而兄长黄文烨立身端正、向善而行,从不依仗权势作恶,也不曾参与弟弟的钻营算计与害人勾当。他安分守己、积德行善,在乡里素有贤名,从未欺压百姓、构陷他人。宋江一行人征伐无为军、清算黄文炳,核心目的是惩治奸邪、伸张正义,并非肆意屠戮、株连满门。面对品行端正、清白无辜的黄文烨,众人自然无加害之由。
肃竹认为,善恶各有归处,罪罚只及恶人。宋江只诛黄文炳、不牵黄文烨,精准践行了梁山惩恶扬善的聚义初心。
顾及民心,杜绝滥杀败坏名声
规避滥杀、顺应民心、维护梁山声誉,是宋江放过黄文烨的深层战略考量。梁山好汉起义聚义,核心旗号是替天行道、除暴安良,始终以惩治贪官恶吏、帮扶贫苦百姓立足江湖,民心所向、口碑声望是梁山发展的根基。黄文烨是无为军人人称颂的善人,深得当地百姓敬重与爱戴。
如若宋江一众不分青红皂白、牵连无辜,将贤良向善的黄文烨一并诛杀,便是滥杀无辜、善恶不辨,必然激起无为军百姓的不满与怨恨,彻底败坏梁山替天行道的名声,让好汉们沦为肆意杀伐的草寇,失去民心支持。放过黄文烨,既能精准惩治首恶、清算私仇,又能彰显梁山处事公道、善恶分明,赢得百姓认可,稳固梁山的江湖声望。
肃竹认为,得民心者得声势。宋江适度杀伐、不滥无辜,是立足长远、积攒人心的高明布局。

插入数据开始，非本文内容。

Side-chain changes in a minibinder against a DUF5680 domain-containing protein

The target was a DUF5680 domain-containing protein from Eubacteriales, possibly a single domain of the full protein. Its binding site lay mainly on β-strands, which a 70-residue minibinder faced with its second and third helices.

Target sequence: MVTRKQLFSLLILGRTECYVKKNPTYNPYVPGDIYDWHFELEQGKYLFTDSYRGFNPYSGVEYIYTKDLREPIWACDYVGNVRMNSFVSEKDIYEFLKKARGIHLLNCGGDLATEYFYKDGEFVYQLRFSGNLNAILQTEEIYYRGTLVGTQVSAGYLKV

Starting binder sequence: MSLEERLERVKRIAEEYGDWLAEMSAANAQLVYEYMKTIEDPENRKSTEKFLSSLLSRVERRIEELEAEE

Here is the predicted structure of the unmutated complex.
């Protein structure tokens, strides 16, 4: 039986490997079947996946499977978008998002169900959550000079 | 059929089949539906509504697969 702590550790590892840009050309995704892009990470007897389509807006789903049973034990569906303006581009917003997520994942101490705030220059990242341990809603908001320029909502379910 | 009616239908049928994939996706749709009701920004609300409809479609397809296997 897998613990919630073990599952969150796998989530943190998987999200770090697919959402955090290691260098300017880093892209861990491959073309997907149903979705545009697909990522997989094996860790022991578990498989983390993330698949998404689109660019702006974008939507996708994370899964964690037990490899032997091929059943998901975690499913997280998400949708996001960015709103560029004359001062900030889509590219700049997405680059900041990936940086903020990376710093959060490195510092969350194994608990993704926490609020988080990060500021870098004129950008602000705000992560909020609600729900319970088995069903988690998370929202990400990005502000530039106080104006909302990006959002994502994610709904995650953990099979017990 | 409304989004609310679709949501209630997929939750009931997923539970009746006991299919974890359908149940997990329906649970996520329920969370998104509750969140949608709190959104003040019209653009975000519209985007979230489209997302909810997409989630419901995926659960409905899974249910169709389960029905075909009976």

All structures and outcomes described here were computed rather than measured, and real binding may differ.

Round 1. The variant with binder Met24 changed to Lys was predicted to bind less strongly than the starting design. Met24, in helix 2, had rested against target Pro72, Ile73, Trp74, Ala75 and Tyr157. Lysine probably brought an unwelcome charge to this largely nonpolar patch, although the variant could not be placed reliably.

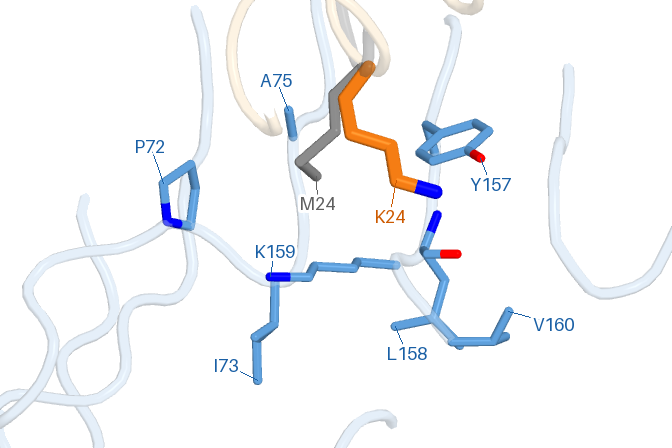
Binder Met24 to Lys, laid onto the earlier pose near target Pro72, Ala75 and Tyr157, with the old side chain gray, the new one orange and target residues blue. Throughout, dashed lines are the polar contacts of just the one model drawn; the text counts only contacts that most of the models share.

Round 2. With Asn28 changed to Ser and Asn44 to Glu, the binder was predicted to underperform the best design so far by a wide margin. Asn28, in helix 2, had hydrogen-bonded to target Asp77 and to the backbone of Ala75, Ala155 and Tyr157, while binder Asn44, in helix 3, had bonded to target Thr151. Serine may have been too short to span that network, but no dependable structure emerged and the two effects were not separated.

宋江诛杀黄文炳却特意放过黄文烨,是情义、善恶与大局多重考量下的明智抉择。黄文烨昔日善待宋江的恩情,是赦之有情;兄弟二人善恶殊途、品行迥异,是赦之有理;为顺应民心、杜绝滥杀、保全梁山声誉,是赦之有智。这一处置方式,充分展现了宋江恩怨分明、处事有度的格局,也生动诠释了梁山好汉替天行道、只诛奸邪、不害良善的聚义宗旨,让这场无为军复仇之战,多了几分公道与仁义的温度。